* **RECORDS TO PROCESS**
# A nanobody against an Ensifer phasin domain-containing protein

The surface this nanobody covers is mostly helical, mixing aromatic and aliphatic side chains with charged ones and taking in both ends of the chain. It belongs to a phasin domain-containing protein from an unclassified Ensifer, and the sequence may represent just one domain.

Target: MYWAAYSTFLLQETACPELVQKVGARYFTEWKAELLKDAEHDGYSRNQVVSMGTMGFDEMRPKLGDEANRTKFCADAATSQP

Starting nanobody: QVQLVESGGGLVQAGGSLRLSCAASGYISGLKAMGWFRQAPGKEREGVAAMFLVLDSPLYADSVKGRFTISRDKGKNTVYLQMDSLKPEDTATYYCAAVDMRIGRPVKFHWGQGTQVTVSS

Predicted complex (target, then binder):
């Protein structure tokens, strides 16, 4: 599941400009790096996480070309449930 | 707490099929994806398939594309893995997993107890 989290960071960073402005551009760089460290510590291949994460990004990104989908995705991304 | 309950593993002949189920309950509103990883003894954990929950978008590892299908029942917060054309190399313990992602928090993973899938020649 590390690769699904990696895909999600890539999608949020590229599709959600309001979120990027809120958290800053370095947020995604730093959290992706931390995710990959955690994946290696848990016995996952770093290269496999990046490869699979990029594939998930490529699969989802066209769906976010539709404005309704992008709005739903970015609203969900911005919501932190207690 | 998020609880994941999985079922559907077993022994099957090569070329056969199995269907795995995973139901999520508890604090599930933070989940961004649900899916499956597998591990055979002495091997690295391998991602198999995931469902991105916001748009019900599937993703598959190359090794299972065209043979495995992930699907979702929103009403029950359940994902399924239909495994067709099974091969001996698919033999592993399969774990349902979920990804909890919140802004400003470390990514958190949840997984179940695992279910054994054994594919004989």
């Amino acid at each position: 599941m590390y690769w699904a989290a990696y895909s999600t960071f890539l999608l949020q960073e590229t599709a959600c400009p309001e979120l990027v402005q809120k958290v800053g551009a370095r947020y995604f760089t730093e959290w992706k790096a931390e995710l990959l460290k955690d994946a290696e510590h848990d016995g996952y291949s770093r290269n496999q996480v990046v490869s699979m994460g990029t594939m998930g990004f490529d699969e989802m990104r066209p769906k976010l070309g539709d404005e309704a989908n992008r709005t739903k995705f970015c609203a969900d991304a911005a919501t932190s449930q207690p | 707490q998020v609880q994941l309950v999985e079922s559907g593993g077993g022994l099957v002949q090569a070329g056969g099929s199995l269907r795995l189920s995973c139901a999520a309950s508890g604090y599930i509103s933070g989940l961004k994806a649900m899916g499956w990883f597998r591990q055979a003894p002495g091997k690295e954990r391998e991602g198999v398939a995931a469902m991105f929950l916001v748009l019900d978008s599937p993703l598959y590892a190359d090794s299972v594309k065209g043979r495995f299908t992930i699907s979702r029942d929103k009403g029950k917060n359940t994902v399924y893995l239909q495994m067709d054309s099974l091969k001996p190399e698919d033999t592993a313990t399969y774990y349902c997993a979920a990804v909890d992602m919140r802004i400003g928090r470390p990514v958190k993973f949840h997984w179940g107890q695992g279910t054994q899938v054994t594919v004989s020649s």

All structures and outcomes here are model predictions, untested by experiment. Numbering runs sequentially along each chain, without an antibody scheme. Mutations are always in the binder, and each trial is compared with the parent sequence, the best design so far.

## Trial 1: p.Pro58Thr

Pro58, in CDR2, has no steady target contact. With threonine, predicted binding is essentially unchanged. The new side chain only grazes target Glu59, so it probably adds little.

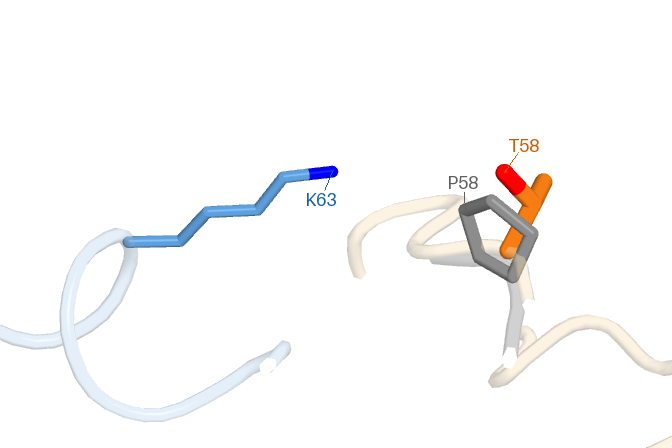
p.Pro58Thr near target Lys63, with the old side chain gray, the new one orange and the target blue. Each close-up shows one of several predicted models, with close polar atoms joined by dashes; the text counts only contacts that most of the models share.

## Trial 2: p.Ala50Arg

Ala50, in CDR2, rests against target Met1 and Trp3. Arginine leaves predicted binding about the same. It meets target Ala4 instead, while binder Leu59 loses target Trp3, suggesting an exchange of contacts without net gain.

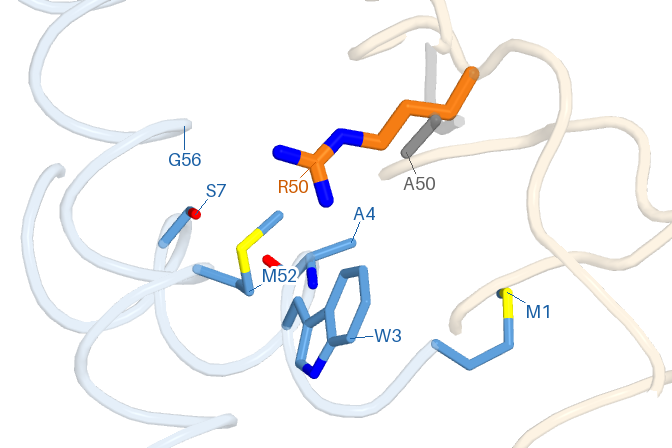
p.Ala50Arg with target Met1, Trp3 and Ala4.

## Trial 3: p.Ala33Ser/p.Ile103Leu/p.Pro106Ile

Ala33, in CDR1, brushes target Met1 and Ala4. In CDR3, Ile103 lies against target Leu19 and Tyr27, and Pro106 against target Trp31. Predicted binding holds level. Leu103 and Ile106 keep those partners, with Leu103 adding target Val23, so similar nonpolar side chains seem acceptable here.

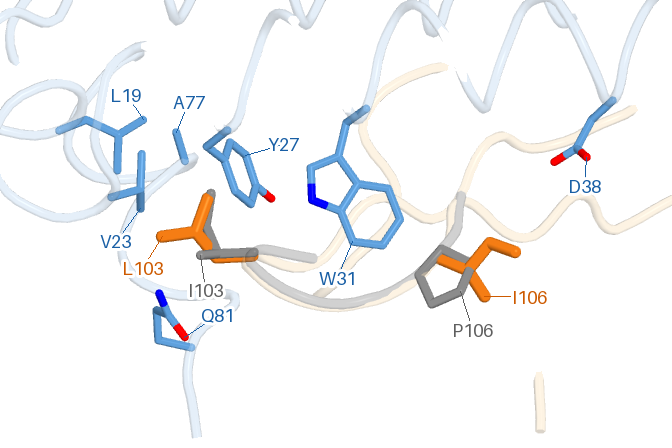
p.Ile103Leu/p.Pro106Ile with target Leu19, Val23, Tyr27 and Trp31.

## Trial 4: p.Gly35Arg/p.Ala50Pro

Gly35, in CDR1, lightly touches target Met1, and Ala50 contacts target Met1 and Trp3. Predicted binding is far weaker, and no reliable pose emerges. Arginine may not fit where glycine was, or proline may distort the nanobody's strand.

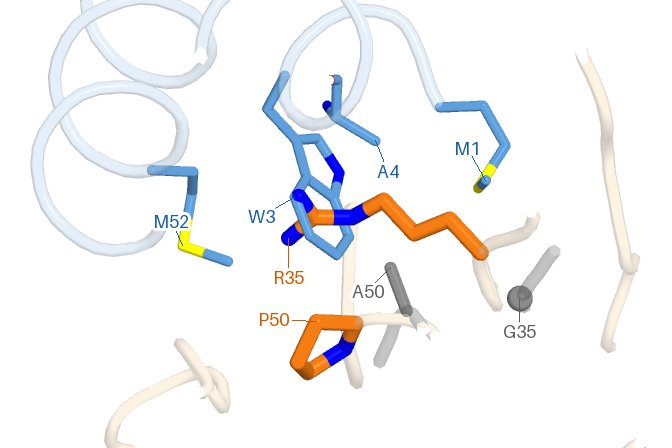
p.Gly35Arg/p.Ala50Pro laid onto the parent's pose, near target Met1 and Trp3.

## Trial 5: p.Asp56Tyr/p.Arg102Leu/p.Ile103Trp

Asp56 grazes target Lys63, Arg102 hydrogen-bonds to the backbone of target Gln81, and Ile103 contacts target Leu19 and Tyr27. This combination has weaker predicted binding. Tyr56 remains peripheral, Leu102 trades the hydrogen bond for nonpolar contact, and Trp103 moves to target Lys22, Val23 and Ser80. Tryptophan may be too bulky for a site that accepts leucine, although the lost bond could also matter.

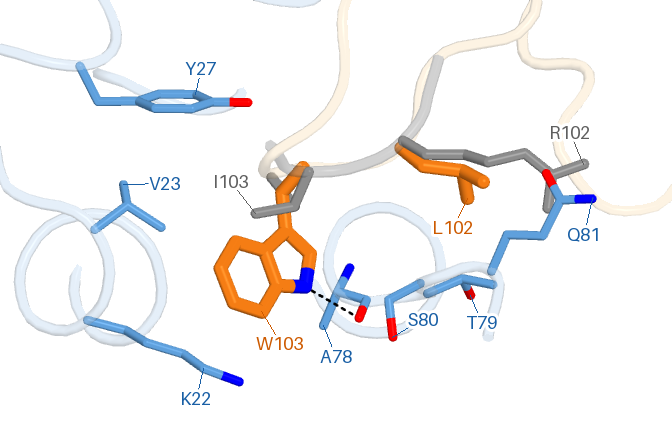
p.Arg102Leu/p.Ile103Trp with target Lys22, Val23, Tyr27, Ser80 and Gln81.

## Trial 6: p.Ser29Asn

* **THE PROBLEM**
Begin with the first line of the records and finish with the line containing "Predicted complex (target, then". Reproduce those lines exactly, both ends included, and nothing else.

* **RESPONSE BELOW**
# A nanobody against an Ensifer phasin domain-containing protein

The surface this nanobody covers is mostly helical, mixing aromatic and aliphatic side chains with charged ones and taking in both ends of the chain. It belongs to a phasin domain-containing protein from an unclassified Ensifer, and the sequence may represent just one domain.

Target: MYWAAYSTFLLQETACPELVQKVGARYFTEWKAELLKDAEHDGYSRNQVVSMGTMGFDEMRPKLGDEANRTKFCADAATSQP

Starting nanobody: QVQLVESGGGLVQAGGSLRLSCAASGYISGLKAMGWFRQAPGKEREGVAAMFLVLDSPLYADSVKGRFTISRDKGKNTVYLQMDSLKPEDTATYYCAAVDMRIGRPVKFHWGQGTQVTVSS

Predicted complex (target, then binder):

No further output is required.